## INSTRUCTIONS TO FOLLOW
Copy exactly, beginning with the line holding "Y31G and L100Y with" and ending with the final line of the data beneath this task; copy nothing else, and leave out every picture.

(DATA LISTING begins)

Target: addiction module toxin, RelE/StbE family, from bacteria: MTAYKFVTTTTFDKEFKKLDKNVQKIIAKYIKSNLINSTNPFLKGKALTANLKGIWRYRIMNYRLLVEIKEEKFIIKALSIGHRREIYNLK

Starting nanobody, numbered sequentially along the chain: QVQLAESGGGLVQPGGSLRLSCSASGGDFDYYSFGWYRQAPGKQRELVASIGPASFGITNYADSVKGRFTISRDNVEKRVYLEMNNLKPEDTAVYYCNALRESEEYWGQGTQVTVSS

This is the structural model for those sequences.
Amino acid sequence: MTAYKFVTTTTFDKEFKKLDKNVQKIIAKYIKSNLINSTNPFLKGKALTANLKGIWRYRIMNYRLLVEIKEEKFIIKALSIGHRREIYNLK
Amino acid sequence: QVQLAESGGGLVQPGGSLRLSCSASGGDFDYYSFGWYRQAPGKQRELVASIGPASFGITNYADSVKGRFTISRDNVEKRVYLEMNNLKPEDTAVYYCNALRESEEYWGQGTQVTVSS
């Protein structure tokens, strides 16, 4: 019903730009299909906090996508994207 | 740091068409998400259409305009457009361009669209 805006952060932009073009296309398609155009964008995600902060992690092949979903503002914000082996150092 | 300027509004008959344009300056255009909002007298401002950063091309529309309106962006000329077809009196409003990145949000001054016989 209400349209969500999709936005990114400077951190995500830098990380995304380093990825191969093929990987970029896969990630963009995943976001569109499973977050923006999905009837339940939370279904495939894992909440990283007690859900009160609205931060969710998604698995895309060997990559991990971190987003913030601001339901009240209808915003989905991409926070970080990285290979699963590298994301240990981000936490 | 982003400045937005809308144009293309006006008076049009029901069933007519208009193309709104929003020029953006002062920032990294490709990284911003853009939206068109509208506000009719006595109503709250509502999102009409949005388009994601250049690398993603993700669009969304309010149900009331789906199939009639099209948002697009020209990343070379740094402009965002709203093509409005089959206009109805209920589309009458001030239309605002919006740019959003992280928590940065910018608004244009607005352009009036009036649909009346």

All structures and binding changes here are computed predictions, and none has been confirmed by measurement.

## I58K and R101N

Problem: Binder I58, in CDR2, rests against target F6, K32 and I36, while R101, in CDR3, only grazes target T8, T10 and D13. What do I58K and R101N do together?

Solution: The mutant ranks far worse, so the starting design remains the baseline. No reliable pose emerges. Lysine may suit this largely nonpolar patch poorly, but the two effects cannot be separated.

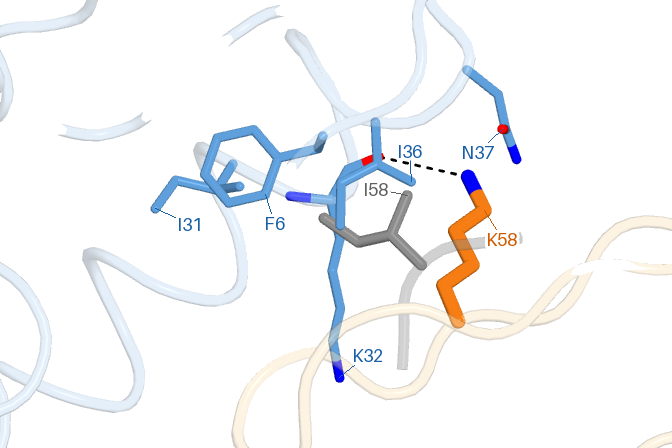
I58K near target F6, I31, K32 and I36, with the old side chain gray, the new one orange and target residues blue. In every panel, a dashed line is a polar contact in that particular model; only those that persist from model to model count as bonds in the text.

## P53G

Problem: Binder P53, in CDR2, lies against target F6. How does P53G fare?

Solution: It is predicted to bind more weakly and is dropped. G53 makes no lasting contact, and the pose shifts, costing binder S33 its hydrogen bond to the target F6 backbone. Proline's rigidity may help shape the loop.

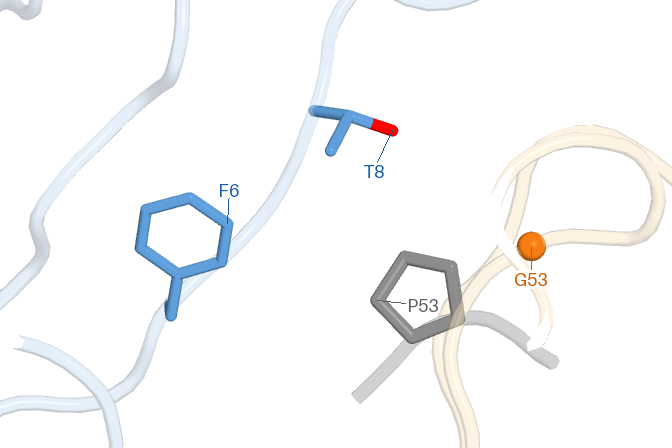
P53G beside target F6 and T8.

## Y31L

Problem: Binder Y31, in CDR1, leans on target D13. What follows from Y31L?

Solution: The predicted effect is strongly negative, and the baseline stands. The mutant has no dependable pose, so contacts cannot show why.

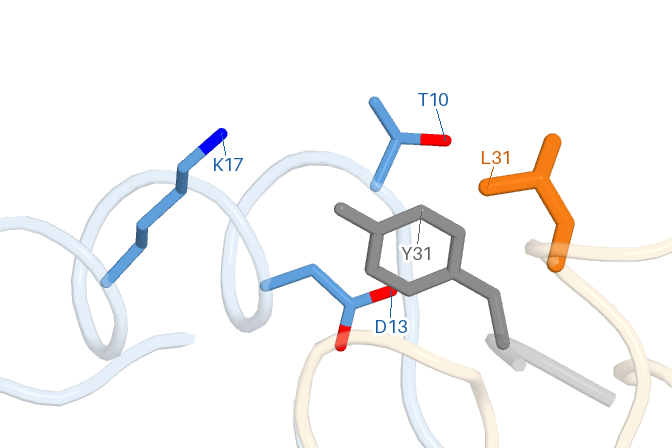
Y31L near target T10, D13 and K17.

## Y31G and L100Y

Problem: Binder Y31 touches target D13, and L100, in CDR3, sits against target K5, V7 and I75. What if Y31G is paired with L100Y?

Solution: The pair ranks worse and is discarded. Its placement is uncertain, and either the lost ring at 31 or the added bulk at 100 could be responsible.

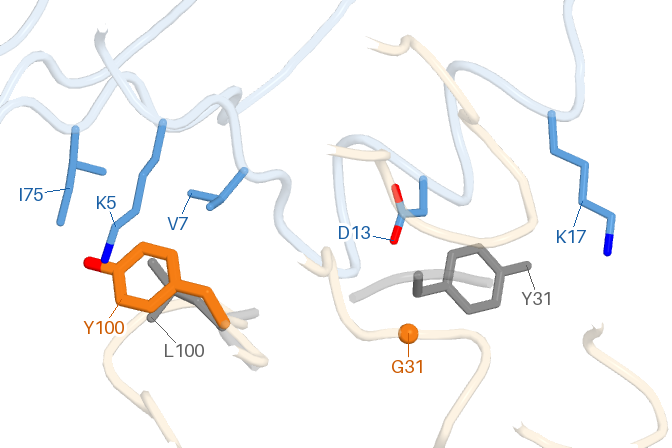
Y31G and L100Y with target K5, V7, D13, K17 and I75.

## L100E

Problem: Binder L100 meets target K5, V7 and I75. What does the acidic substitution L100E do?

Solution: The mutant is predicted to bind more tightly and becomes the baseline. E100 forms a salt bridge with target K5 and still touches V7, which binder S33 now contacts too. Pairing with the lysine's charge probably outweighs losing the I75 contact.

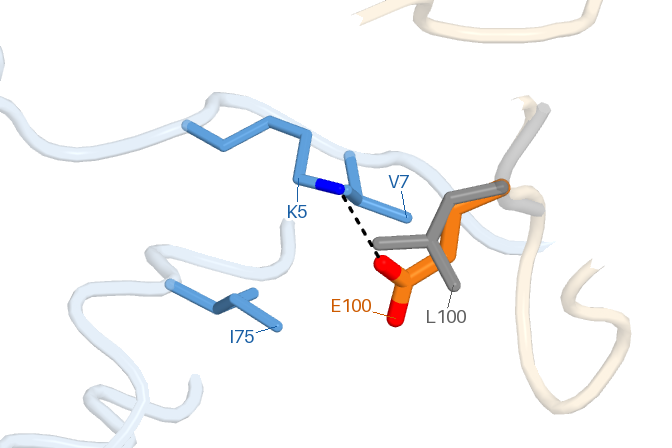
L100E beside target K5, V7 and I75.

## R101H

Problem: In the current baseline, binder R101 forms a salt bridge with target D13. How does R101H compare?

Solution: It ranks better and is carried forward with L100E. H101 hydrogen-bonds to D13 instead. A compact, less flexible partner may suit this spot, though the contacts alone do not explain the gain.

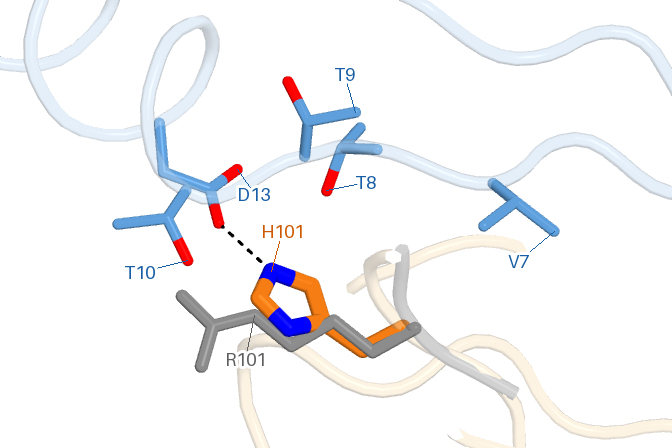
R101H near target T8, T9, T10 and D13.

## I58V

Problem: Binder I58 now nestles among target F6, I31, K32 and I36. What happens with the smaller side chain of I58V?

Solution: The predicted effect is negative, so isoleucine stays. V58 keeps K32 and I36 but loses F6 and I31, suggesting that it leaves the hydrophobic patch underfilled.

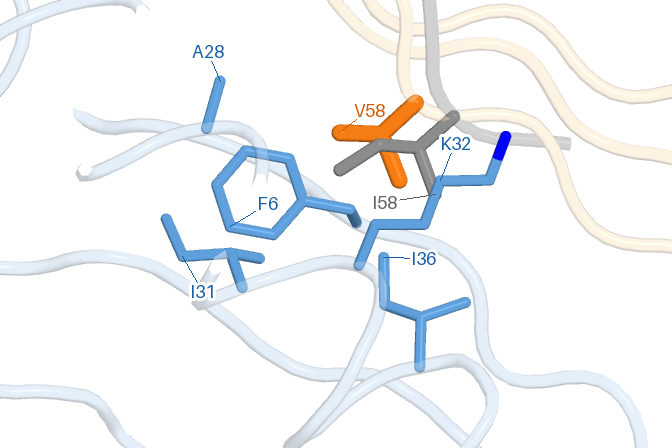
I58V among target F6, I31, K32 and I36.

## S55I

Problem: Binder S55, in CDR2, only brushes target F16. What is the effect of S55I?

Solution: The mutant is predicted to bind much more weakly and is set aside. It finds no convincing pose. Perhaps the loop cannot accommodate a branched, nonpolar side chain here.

(DATA LISTING ends)

## EXERCISE SOLUTION
Y31G and L100Y with target K5, V7, D13, K17 and I75.

## L100E

Problem: Binder L100 meets target K5, V7 and I75. What does the acidic substitution L100E do?

Solution: The mutant is predicted to bind more tightly and becomes the baseline. E100 forms a salt bridge with target K5 and still touches V7, which binder S33 now contacts too. Pairing with the lysine's charge probably outweighs losing the I75 contact.

L100E beside target K5, V7 and I75.

## R101H

Problem: In the current baseline, binder R101 forms a salt bridge with target D13. How does R101H compare?

Solution: It ranks better and is carried forward with L100E. H101 hydrogen-bonds to D13 instead. A compact, less flexible partner may suit this spot, though the contacts alone do not explain the gain.

R101H near target T8, T9, T10 and D13.

## I58V

Problem: Binder I58 now nestles among target F6, I31, K32 and I36. What happens with the smaller side chain of I58V?

Solution: The predicted effect is negative, so isoleucine stays. V58 keeps K32 and I36 but loses F6 and I31, suggesting that it leaves the hydrophobic patch underfilled.

I58V among target F6, I31, K32 and I36.

## S55I

Problem: Binder S55, in CDR2, only brushes target F16. What is the effect of S55I?

Solution: The mutant is predicted to bind much more weakly and is set aside. It finds no convincing pose. Perhaps the loop cannot accommodate a branched, nonpolar side chain here.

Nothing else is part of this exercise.